Should music festival drugs be tested to prevent deaths?

People buying wrong drugs at concerts. (Oct. 21, 2016)

'Just say no.'

The term was coined by Nancy Reagan during her 1980s advertising campaign as part of the U.S. 'War on Drugs'

Former president Ronald Reagan's wife urged the American people to say no to drugs during a 1986 address.

But the reality is, many choose to say yes to drugs. 

An estimated 24.6 million Americans aged 12 or older—9.4 percent of the population—had used an illicit drug in the past month in 2013, according to the most recent data from the National Institute of Drug Abuse

It's no secret there's drug use at music festivals. Many concert-goers will engage in drugs even if they're not allowed at venues. Some take drugs before arriving to the scene while others find ways to do drugs while at a show.

Unfortunately, the combination of a high-risk activity like drug use, and the environment of a music festival can result in death.

In May, there were two deaths at a Sunset Music Festival in Tampa, Florida due to ecstasy overdoses.

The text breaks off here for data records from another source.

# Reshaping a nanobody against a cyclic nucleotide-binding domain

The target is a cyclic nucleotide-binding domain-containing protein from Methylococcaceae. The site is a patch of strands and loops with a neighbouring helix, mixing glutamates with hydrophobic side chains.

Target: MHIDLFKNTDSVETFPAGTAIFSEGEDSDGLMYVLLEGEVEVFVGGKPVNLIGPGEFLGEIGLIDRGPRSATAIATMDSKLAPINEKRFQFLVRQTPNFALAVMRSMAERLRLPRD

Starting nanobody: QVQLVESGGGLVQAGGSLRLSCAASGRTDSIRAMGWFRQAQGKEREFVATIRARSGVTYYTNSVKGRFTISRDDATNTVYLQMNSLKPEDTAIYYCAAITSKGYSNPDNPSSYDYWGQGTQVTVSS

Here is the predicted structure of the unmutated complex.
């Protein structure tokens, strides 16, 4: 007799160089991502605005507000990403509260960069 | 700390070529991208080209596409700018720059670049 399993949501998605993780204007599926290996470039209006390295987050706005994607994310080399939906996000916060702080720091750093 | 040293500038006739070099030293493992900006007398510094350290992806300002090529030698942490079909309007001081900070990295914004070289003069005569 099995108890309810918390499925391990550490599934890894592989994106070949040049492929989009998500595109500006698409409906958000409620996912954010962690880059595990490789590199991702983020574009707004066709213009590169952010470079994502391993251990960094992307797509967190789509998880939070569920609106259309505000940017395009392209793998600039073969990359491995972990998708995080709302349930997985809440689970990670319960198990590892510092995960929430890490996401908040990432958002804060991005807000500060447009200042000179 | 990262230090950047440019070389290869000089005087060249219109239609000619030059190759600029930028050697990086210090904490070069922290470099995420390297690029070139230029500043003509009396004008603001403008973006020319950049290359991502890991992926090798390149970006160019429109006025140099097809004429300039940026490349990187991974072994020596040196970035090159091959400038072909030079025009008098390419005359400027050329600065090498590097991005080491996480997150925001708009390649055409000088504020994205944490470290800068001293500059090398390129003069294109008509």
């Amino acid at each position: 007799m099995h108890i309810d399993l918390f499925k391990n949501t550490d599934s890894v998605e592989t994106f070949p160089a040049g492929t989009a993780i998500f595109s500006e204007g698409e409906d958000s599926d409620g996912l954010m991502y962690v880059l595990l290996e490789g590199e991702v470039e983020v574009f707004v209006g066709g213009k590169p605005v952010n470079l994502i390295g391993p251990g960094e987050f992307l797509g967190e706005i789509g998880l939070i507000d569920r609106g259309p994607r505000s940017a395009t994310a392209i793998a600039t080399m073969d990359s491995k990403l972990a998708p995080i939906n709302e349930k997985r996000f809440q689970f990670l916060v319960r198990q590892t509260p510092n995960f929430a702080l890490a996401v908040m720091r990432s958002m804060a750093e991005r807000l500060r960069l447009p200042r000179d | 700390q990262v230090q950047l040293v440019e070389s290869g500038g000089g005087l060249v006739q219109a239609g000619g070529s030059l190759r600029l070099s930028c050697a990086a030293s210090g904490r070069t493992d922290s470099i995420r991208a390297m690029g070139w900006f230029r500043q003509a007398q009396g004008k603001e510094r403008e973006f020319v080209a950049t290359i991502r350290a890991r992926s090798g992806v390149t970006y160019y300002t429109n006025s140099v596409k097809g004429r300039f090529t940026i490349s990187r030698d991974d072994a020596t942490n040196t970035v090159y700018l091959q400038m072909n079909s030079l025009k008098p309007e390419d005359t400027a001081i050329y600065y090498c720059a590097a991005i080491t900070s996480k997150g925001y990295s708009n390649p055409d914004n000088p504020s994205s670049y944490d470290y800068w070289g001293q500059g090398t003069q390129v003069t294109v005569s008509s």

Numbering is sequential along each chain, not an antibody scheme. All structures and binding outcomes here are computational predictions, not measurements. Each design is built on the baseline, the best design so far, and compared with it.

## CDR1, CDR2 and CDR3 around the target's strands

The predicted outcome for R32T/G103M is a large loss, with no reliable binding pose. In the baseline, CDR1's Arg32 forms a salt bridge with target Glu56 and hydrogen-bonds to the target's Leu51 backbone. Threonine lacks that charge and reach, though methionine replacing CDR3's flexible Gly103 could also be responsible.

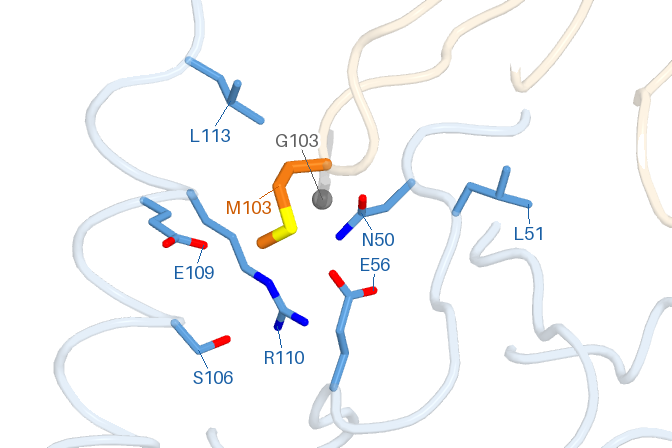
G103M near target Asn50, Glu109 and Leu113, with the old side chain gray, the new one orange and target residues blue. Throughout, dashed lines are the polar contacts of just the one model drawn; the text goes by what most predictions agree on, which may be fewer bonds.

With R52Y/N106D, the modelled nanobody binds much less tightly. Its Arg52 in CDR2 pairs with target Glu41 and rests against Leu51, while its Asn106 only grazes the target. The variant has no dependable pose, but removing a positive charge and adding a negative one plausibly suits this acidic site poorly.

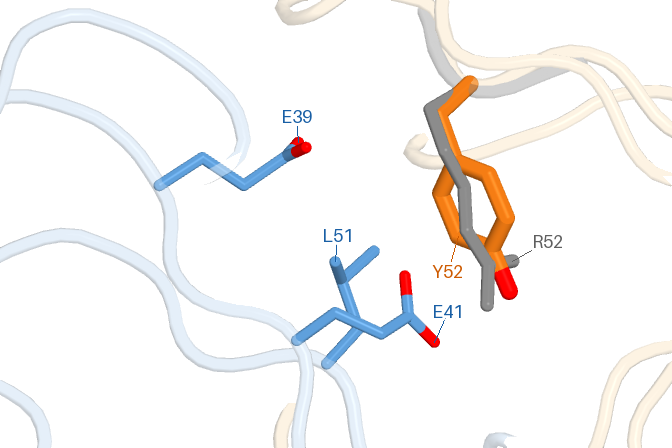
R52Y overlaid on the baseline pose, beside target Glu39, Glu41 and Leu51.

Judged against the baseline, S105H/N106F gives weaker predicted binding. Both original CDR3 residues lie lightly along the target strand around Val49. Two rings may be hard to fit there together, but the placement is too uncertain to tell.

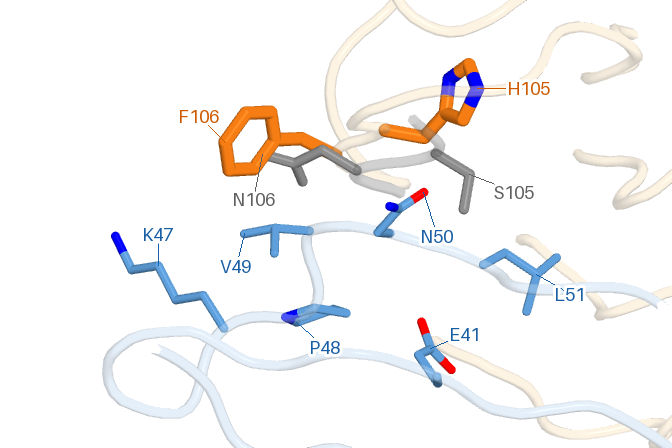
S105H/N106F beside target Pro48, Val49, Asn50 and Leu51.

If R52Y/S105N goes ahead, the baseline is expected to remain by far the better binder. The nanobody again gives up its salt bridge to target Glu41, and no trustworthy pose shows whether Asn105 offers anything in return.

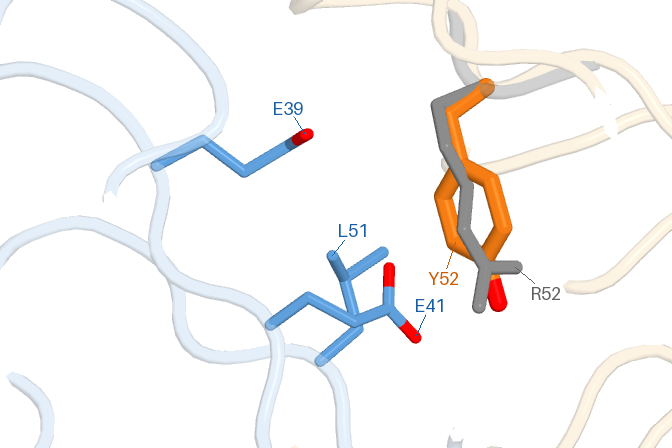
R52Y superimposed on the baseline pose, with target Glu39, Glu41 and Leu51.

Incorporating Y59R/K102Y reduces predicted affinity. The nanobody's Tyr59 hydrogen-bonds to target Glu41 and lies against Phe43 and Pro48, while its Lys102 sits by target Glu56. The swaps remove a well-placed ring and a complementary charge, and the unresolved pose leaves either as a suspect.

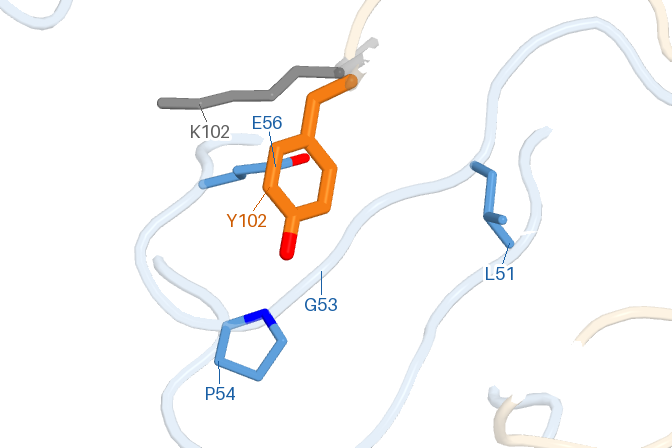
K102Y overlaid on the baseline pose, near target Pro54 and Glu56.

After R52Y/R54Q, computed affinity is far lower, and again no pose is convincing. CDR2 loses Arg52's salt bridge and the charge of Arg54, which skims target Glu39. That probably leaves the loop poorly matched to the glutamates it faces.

Over the summer, three people died while attending Hard Summer rave in Southern California as a result of a drug use. 

These are just a few of many cases, and won't be the last.

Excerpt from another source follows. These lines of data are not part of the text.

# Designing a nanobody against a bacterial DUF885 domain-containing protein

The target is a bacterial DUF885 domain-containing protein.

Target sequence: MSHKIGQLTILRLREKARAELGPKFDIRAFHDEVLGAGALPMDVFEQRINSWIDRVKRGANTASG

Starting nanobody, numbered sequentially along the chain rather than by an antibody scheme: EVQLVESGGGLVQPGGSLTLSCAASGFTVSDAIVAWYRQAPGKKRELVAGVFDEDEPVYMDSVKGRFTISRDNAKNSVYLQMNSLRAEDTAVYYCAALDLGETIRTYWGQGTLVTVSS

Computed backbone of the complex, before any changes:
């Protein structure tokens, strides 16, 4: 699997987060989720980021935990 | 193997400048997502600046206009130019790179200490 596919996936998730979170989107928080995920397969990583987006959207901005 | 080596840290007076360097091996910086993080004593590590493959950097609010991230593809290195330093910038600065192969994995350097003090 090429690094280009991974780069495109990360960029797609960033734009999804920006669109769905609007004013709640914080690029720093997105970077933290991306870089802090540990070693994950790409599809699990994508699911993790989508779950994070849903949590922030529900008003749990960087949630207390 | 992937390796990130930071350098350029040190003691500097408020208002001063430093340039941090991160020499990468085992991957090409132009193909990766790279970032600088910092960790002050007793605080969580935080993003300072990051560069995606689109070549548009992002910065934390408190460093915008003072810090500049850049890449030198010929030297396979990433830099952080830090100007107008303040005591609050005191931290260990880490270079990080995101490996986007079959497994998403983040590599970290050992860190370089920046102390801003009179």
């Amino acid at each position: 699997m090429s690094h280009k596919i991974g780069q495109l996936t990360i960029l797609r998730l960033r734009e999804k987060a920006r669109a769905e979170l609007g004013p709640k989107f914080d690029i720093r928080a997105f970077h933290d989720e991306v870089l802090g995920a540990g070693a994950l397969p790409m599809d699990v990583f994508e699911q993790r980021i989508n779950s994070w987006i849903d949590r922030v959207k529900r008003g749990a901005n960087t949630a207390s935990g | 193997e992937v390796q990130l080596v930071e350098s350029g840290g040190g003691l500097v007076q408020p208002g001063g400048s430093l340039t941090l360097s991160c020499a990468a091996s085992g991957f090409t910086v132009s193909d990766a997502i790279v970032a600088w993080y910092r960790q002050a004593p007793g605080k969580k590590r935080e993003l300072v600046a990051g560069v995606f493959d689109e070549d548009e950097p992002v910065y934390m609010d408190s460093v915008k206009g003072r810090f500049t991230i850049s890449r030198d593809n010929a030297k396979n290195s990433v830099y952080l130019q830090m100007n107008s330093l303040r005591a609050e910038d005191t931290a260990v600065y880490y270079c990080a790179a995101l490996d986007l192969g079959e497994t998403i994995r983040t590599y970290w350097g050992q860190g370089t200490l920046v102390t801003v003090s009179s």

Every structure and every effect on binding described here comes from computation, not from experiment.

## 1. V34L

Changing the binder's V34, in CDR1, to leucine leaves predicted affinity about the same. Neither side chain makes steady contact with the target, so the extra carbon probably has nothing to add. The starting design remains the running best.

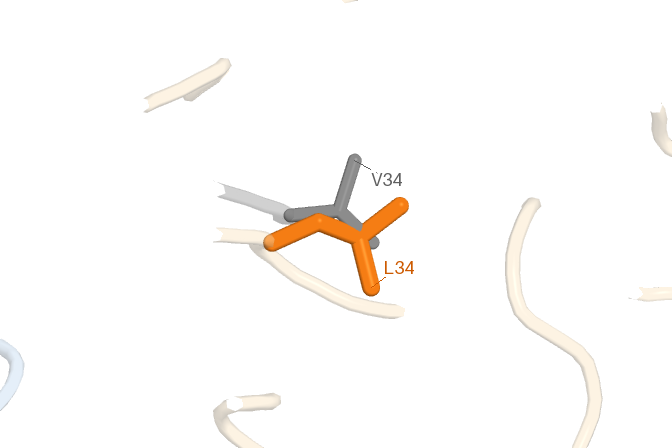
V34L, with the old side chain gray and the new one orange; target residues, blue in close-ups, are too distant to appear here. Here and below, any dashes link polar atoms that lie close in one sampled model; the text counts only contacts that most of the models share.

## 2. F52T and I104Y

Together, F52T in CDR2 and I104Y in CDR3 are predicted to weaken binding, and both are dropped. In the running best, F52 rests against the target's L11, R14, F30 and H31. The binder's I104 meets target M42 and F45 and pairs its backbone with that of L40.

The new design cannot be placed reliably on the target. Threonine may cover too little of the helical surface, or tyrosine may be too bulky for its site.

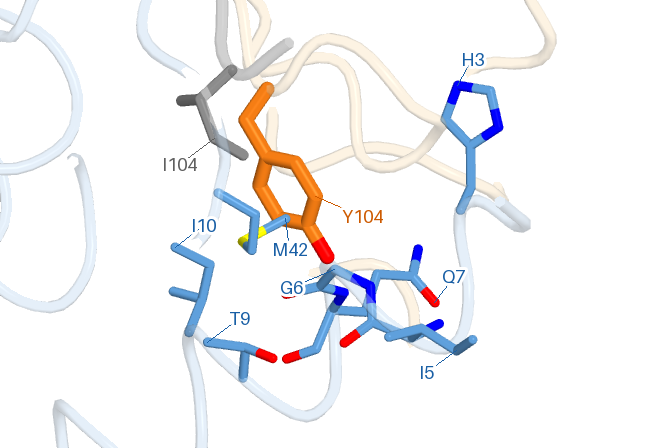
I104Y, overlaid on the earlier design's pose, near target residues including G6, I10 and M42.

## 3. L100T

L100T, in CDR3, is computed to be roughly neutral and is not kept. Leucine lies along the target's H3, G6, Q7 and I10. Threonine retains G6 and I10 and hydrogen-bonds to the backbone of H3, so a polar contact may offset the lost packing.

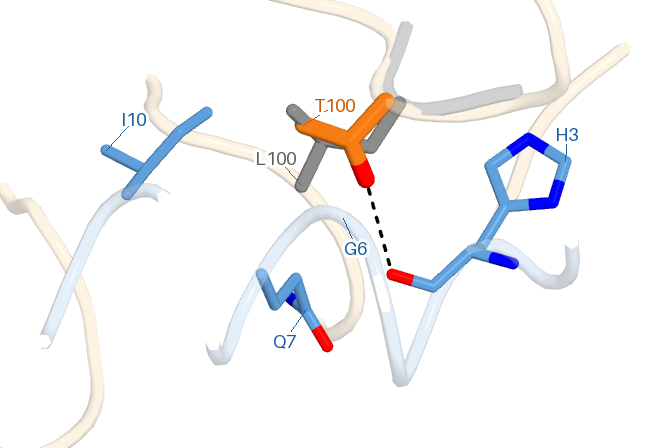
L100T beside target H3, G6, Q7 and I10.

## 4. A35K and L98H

Most music festival deaths are due to drug overdoses and heat stroke. But another common and often overlooked danger comes in the actual purchase of drugs.

'What's In Your Baggie?'

It's not just a question, it's a documentary created in 2014 by a group trying to figure out what drugs people were actually purchasing when buying at music festivals. The practice of cutting drugs, or mixing them with other substances, isn't new. Dealers have used baking soda or caffeine tablets in the past to cut drugs, which save them costs. These substances generally aren't dangerous. 

The major problem is, drugs at music festivals are being cut with much more damaging substances.

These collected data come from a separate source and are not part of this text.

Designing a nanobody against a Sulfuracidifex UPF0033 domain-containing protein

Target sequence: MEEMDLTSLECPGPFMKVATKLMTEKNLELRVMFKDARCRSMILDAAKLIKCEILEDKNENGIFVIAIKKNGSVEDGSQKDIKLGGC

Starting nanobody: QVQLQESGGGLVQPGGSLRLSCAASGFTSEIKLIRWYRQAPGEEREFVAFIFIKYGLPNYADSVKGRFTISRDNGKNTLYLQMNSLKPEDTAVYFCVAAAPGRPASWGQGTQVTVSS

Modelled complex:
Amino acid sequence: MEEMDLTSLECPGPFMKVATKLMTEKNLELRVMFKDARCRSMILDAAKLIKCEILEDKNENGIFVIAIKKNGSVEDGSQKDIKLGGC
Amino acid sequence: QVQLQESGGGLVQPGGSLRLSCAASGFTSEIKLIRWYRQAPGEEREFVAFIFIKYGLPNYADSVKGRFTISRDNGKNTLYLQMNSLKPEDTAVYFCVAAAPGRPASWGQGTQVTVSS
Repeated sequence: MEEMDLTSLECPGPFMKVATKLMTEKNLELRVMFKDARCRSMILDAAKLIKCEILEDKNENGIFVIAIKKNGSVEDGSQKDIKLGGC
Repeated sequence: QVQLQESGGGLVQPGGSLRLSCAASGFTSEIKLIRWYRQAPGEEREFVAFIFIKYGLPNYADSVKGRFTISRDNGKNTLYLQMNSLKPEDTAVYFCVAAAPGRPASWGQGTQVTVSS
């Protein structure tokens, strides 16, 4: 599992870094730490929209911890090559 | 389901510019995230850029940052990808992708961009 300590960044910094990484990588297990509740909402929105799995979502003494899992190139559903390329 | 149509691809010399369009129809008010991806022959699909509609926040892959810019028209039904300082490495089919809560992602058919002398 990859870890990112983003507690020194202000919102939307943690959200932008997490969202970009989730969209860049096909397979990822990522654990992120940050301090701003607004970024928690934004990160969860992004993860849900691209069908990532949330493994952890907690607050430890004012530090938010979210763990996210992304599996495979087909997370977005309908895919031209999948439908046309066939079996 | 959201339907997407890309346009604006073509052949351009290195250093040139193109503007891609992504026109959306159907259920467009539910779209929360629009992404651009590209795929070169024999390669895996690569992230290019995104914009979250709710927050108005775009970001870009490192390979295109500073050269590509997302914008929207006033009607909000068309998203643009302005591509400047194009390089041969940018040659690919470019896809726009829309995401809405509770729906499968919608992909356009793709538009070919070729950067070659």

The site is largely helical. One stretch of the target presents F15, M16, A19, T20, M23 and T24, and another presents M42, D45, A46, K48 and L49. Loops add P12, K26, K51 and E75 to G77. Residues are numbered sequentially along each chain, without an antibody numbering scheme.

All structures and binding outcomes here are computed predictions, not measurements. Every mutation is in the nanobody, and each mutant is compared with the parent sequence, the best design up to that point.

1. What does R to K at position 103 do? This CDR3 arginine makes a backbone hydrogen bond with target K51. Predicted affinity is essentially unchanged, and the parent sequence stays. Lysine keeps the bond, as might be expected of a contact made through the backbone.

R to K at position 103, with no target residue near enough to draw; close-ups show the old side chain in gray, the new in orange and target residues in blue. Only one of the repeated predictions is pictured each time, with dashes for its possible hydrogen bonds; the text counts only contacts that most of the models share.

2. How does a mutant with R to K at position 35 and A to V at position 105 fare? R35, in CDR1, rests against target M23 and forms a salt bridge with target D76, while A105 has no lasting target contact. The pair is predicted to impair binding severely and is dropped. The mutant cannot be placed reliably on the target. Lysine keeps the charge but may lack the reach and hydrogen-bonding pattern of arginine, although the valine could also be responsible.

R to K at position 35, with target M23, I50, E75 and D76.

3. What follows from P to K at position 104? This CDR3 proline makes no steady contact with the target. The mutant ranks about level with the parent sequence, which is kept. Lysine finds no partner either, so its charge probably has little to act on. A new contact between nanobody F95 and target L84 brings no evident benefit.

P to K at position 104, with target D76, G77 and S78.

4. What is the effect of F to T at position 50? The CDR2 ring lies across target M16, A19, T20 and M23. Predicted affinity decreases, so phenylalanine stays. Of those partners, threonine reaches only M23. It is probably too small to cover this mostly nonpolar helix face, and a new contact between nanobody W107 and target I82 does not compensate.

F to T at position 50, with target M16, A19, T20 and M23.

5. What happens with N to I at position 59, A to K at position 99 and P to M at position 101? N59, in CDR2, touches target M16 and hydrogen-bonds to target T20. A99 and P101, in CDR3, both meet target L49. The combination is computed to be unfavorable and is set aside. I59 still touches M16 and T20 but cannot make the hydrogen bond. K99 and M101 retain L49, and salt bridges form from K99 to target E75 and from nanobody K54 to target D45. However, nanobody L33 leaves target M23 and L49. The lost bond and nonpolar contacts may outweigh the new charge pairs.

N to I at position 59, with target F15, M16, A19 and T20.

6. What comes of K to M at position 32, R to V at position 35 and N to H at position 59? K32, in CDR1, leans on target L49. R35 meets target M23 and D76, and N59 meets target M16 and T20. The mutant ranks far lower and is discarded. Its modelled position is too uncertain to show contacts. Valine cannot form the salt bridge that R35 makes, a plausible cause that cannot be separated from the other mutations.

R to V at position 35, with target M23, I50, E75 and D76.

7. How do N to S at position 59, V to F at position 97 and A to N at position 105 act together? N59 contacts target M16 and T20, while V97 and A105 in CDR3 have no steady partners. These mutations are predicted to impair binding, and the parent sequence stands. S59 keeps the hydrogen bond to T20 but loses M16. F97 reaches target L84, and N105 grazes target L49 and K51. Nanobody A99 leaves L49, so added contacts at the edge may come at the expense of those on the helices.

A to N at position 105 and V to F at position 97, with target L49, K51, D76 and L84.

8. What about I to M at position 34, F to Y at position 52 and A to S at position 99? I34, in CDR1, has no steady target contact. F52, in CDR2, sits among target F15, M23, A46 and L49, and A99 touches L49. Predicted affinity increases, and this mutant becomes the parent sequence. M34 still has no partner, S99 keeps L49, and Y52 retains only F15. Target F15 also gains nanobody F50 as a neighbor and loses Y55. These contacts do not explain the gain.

The crew went to numerous music festivals and used drug kits to test concert-goers' drugs, according to DrugAbuse.com.

What they found was almost every single test done on the popular music festival drug 'Molly'- or MDMA- found it was actually bath salts, a synthetic drug. 

The documentary explains, no matter how much a person may think they know a drug, there's no real way of knowing what's in your drugs without testing it. 

The crew was inspired to create the film after encountering the Bunk Police, an organization that provides drug test kits at music festivals to prevent people from ingesting an unknown substance. The Bunk Police realized drug-related deaths at music festivals was an issue and started handing out free drug tests at events, according to DrugAbuse.com.

In 2003 the RAVE Act was passed. Introduced by then U.S. Senator Joe Biden and later renamed the Illicit Drug Anti-Proliferation Act, the law allows business owners and event promoters to be federally prosecuted for letting on or promoting drug use on their premises.

Violators face a $250,000 fine or paying twice their gross receipts from the event.

The RAVE Act aimed to crack down on raves and drug parties and it did- but currently the law poses new issues.

Many music festival organizers don't provide safety measures to prevent drug-related deaths in fear of it being perceived as supporting drugs at their events, even though it's common knowledge drugs are present.

This means, organizations like the Bunk Police aren't allowed at many venues anymore. Many events also don't provide water or 'cool down' rooms to prevent heat stroke. Nonprofit groups such as DanceSafe.org work to provide services to help reduce the harm of drugs.

But the RAVE Act keeps festival organizers from letting DanceSafe.org into their events to give out free water, information about drug effects and other services like safe-sex tools.

While these groups don't encourage drug use, they aim to ensure the safety of those who choose to take drugs.

Amend the Rave Act (ATRA) is a campaign aiming to make changes to the current RAVE Act to allow harm reduction strategies to be used by event organizers without having to face federal penalties. This means music festivals would have the right medical personnel, free water and air-conditioned or cool areas for concert-goers.

It would also allow groups like the Bunk Police and DanceSafe to be present at festivals to help without promoters fearing being shut down.

Concert-goers would avoid unknowingly taking bath salts instead of Molly with amendments to the RAVE Act.